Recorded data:

-- Opening Marker --

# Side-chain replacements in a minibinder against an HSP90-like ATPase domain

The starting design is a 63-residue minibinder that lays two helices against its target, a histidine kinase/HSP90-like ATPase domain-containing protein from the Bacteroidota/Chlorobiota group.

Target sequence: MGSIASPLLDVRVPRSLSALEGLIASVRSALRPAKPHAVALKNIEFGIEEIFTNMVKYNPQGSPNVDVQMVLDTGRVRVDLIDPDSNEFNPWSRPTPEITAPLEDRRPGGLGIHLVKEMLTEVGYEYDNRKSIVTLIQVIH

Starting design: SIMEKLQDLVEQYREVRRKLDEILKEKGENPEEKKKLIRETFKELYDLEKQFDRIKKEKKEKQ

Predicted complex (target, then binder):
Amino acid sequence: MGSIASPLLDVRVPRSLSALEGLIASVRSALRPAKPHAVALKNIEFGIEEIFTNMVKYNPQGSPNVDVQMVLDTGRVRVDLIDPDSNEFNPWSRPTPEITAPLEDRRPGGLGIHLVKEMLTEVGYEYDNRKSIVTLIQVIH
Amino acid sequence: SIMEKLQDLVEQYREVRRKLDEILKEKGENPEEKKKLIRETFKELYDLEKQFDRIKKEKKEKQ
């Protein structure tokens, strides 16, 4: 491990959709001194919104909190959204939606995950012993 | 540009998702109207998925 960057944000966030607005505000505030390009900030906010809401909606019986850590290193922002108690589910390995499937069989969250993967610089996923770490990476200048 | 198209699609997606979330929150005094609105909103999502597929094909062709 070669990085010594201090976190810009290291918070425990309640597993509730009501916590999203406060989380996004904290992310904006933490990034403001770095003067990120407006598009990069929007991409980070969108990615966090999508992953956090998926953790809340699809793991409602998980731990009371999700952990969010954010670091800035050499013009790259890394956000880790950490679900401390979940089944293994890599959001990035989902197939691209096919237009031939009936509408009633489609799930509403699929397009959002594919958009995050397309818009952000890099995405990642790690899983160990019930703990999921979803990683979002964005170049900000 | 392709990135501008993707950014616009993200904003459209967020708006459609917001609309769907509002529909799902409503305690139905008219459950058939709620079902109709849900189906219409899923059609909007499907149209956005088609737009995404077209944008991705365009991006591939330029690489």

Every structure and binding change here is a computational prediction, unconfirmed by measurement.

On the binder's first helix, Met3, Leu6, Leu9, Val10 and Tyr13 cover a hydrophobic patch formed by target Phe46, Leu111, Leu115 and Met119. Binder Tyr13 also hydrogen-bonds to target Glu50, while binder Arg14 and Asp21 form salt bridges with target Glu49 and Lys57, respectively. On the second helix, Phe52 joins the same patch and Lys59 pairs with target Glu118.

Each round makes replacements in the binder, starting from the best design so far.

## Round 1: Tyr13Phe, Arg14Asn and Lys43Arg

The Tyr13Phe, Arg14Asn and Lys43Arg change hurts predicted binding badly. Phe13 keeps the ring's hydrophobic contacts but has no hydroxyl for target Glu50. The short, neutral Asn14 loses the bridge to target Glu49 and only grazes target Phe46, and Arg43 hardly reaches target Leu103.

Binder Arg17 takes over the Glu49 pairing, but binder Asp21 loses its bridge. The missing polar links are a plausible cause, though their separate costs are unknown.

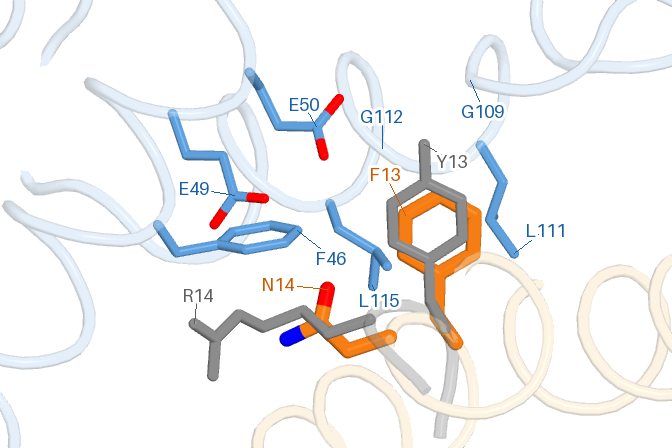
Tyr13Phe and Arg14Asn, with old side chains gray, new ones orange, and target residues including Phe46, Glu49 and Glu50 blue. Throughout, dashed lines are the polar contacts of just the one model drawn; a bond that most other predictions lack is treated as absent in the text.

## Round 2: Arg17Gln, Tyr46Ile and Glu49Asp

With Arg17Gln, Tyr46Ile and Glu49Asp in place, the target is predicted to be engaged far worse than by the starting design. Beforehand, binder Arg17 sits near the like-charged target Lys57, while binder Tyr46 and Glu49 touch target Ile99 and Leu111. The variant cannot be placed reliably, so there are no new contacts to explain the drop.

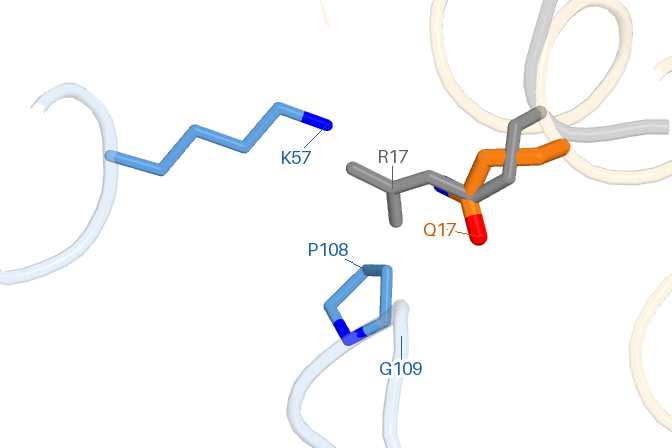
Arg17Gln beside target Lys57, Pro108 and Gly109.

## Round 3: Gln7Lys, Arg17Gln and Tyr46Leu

-- Closing Marker --

With the pictures excluded, the line containing "Binder Arg17 takes" and every line after it through the end of the data above are to be transcribed exactly, and nothing more.

RESULT OF THIS EXERCISE:
Binder Arg17 takes over the Glu49 pairing, but binder Asp21 loses its bridge. The missing polar links are a plausible cause, though their separate costs are unknown.

Tyr13Phe and Arg14Asn, with old side chains gray, new ones orange, and target residues including Phe46, Glu49 and Glu50 blue. Throughout, dashed lines are the polar contacts of just the one model drawn; a bond that most other predictions lack is treated as absent in the text.

## Round 2: Arg17Gln, Tyr46Ile and Glu49Asp

With Arg17Gln, Tyr46Ile and Glu49Asp in place, the target is predicted to be engaged far worse than by the starting design. Beforehand, binder Arg17 sits near the like-charged target Lys57, while binder Tyr46 and Glu49 touch target Ile99 and Leu111. The variant cannot be placed reliably, so there are no new contacts to explain the drop.

Arg17Gln beside target Lys57, Pro108 and Gly109.

## Round 3: Gln7Lys, Arg17Gln and Tyr46Leu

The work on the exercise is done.